Es por eso que la migración no es una solución, ya que aunque se cambie de país, se ingrese a una economía que genere más empleos y con mejores niveles de ingresos, de igual manera se sigue en desventaja debido a la mala calidad de la educación: con menos capacitación, los empleos que se pueden lograr son los más precarios, los más dependientes de un sistema y los que menos probabilidades tienen de favorecer el progreso. Es un hecho que ya no basta tener un empleo, sino tener los conocimientos necesarios para evolucionar en la medida en que la competitividad lo exige, de manera tal a no ser sobrepasado y terminar relegado en el mercado laboral.

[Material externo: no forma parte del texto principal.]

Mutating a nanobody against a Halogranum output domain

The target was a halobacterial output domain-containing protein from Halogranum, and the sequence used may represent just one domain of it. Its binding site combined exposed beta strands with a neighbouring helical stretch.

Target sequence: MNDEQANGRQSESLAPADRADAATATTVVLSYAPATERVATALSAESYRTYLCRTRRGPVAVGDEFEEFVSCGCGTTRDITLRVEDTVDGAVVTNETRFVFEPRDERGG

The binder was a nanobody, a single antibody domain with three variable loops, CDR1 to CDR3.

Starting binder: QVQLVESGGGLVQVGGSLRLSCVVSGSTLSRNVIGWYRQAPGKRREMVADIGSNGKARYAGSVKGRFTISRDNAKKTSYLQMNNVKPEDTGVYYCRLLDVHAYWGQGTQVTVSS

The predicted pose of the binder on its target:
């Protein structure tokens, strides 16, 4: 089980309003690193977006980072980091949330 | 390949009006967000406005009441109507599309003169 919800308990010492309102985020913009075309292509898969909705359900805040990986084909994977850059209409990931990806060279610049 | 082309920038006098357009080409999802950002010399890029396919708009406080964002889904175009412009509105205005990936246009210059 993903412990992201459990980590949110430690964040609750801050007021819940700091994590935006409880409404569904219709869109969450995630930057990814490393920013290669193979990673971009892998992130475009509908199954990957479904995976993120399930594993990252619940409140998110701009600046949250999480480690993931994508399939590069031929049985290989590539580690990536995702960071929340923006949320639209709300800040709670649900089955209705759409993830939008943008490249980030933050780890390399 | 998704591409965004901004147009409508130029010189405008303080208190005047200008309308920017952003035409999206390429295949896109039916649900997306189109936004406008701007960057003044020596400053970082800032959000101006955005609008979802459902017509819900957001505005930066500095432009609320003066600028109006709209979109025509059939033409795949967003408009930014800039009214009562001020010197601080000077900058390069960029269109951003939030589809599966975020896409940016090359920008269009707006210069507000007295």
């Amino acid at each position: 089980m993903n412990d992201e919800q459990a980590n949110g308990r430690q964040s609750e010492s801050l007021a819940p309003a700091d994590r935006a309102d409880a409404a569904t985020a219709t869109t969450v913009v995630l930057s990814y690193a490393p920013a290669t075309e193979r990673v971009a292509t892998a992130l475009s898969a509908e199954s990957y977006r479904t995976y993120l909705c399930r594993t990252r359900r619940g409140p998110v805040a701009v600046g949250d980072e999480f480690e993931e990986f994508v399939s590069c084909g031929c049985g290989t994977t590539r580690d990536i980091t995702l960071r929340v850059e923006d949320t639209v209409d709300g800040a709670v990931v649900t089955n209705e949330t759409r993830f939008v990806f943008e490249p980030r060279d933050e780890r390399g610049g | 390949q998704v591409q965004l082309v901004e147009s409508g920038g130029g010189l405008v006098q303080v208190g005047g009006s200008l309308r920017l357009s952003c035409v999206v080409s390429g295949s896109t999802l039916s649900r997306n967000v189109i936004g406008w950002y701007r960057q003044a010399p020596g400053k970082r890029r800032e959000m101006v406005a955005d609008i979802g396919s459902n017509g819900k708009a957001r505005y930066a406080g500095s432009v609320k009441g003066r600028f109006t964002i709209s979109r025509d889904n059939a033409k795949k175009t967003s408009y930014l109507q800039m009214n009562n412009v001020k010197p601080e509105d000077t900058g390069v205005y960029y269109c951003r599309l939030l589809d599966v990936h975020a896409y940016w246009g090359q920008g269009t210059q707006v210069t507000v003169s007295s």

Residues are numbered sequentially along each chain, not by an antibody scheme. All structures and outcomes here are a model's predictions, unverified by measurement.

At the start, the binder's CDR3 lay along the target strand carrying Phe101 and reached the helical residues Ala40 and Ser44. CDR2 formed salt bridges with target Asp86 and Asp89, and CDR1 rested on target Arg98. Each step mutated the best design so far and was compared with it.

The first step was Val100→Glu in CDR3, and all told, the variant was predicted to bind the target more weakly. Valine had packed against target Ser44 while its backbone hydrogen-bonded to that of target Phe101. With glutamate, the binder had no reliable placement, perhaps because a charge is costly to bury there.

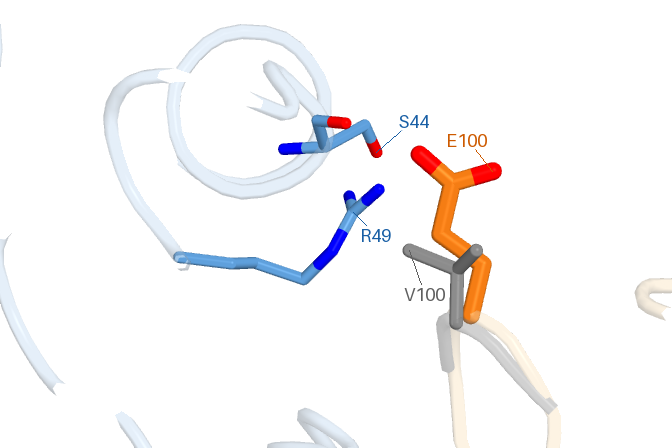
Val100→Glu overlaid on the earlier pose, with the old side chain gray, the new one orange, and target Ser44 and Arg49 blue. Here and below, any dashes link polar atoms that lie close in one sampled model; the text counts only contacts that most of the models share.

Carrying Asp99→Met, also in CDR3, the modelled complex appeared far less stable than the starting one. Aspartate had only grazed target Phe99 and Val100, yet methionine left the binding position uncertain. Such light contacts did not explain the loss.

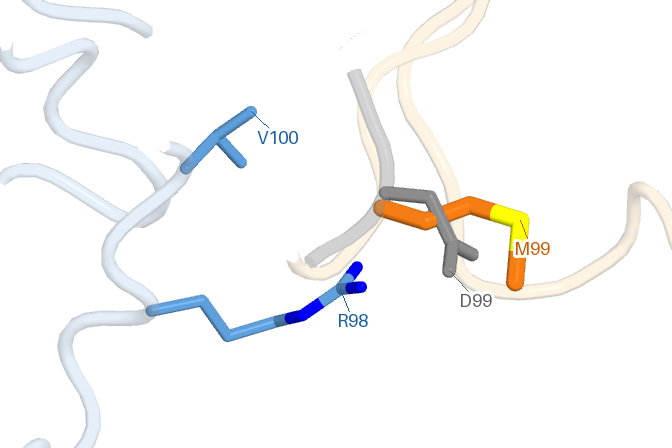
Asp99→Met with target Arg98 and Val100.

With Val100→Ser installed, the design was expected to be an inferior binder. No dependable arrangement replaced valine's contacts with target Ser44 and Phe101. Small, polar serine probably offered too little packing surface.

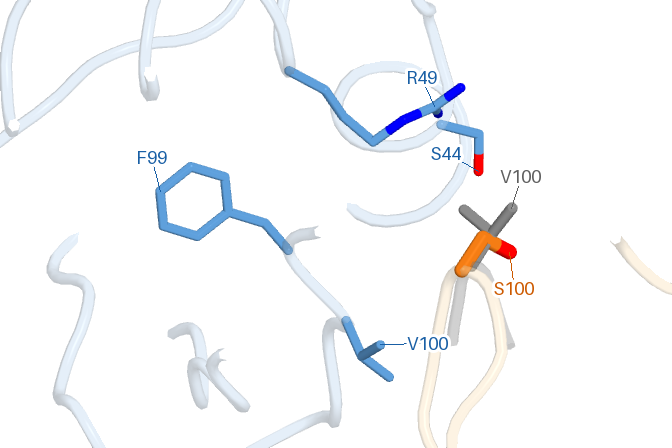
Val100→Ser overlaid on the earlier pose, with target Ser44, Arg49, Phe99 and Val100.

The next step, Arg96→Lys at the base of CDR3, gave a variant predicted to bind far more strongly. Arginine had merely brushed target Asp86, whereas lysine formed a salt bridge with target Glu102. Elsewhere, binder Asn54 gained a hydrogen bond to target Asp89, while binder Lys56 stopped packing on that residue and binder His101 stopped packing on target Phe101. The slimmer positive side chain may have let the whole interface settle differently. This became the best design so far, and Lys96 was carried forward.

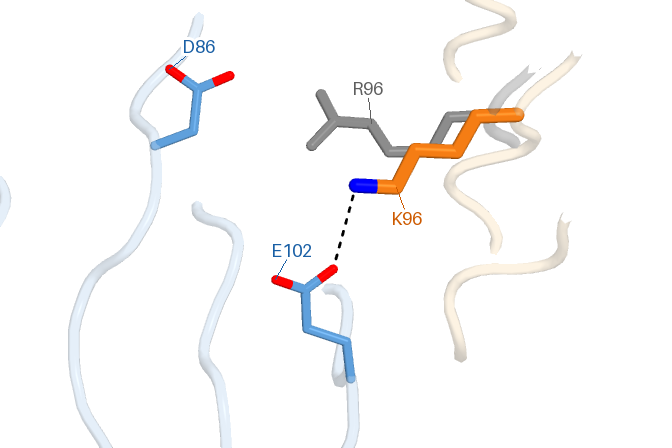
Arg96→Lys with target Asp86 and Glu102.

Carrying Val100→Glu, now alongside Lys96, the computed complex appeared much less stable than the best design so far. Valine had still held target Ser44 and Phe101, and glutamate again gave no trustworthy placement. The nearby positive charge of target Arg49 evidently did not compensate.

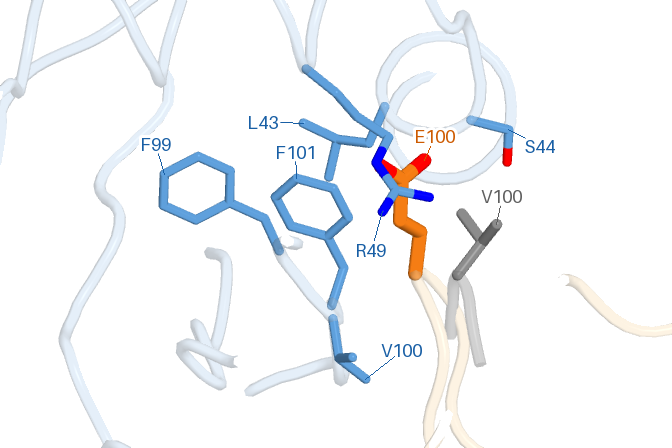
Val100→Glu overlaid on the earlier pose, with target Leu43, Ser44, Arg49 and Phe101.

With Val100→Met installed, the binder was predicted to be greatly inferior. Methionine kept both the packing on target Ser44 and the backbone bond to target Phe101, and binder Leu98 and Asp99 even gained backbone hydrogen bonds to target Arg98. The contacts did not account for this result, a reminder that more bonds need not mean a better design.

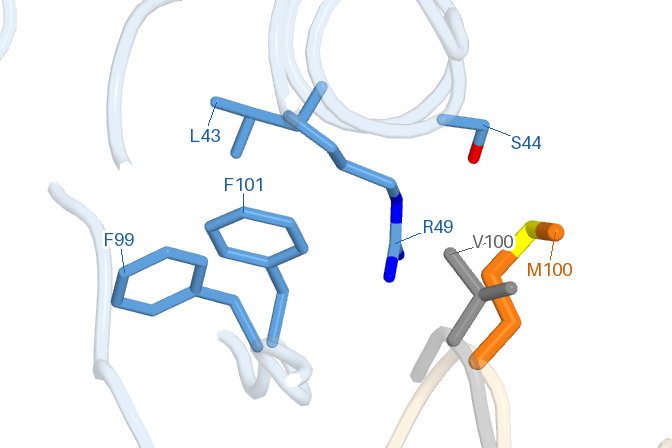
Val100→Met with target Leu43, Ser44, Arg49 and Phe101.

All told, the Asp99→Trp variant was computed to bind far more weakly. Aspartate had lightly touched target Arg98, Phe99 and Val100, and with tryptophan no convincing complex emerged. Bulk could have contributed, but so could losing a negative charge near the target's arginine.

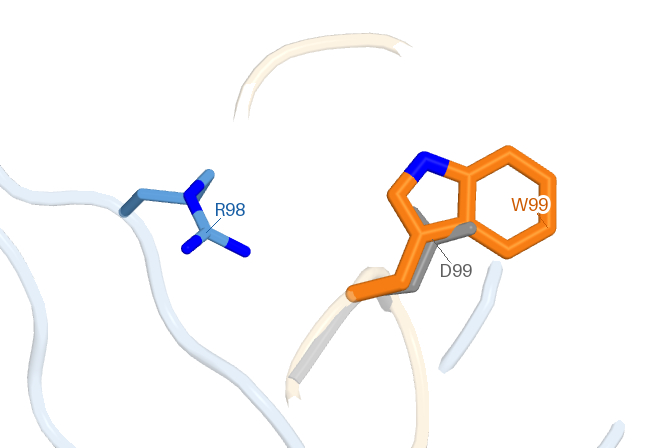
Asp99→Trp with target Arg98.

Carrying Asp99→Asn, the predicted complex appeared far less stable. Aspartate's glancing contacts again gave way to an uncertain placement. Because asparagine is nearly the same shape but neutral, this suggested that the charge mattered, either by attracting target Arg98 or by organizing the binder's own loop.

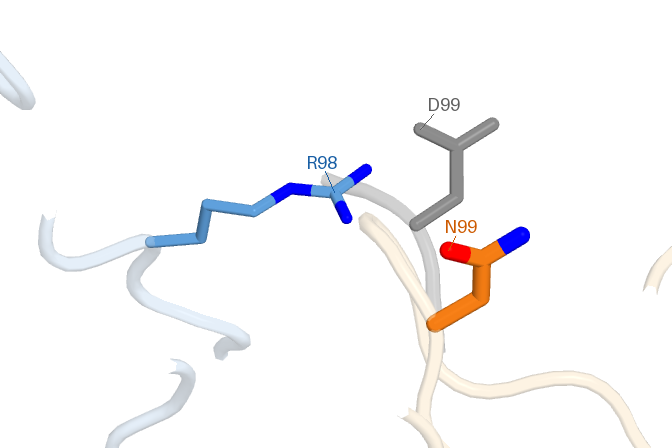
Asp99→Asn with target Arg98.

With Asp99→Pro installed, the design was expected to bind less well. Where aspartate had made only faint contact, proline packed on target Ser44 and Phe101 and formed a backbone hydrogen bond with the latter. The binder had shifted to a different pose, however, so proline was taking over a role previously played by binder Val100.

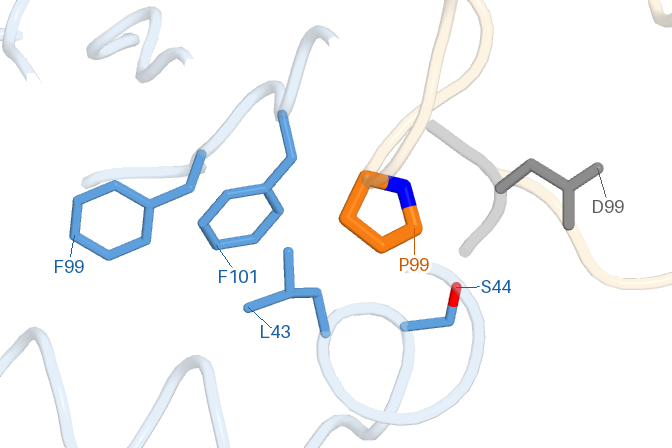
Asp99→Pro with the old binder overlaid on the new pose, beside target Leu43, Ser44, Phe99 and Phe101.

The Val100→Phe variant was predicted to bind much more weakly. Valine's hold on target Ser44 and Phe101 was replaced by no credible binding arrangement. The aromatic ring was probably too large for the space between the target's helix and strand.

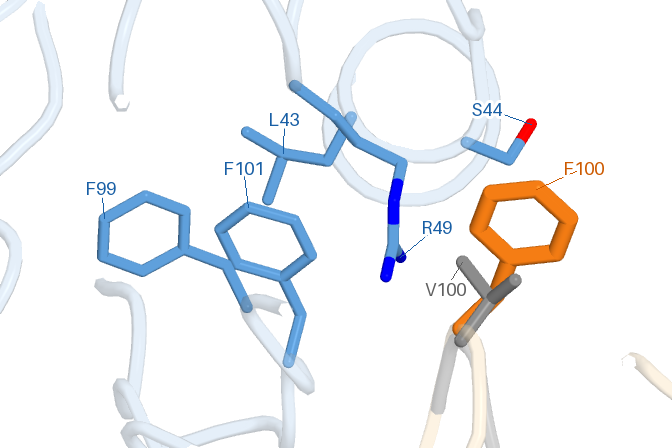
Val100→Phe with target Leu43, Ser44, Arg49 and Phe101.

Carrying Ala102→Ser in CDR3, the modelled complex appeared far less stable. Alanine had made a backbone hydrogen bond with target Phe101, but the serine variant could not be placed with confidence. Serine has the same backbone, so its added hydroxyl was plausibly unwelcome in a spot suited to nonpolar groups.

Ya no es sólo cuestión de ingresos. Aunque la economía crezca, aunque por momentos el flujo de la riqueza llene de bonanza las arcas de nuestros países y nuestros bolsillos, no habrá forma de convertir esto en un mejoramiento de la calidad de vida si no contamos con el conocimiento, la preparación y la madurez resultantes de un proceso de formación. En América Latina deberíamos saber esto, ya que estamos llenos de riquezas naturales y flujos de dinero, pero al mismo tiempo vivimos en medio de la pobreza, la exclusión y el atraso.
Mientras no mejoremos la calidad de nuestra educación y no hagamos que nuestros profesionales estén a la altura de los profesionales de otros países, el escenario de oportunidades no será justo para nosotros, pues estaremos en inferioridad de condiciones de acceder a los lugares a los que aspiramos llegar. Si realmente queremos oportunidades verdaderas, tenemos que incubarlas a partir de un fuerte desarrollo de nuestro conocimiento y de nuestra propia capacidad de hacer.
(*) Periodista y profesor universitario.
Desde Guadalajara, Jalisco, México.
Especial para la revista Ecos, de Paraguay.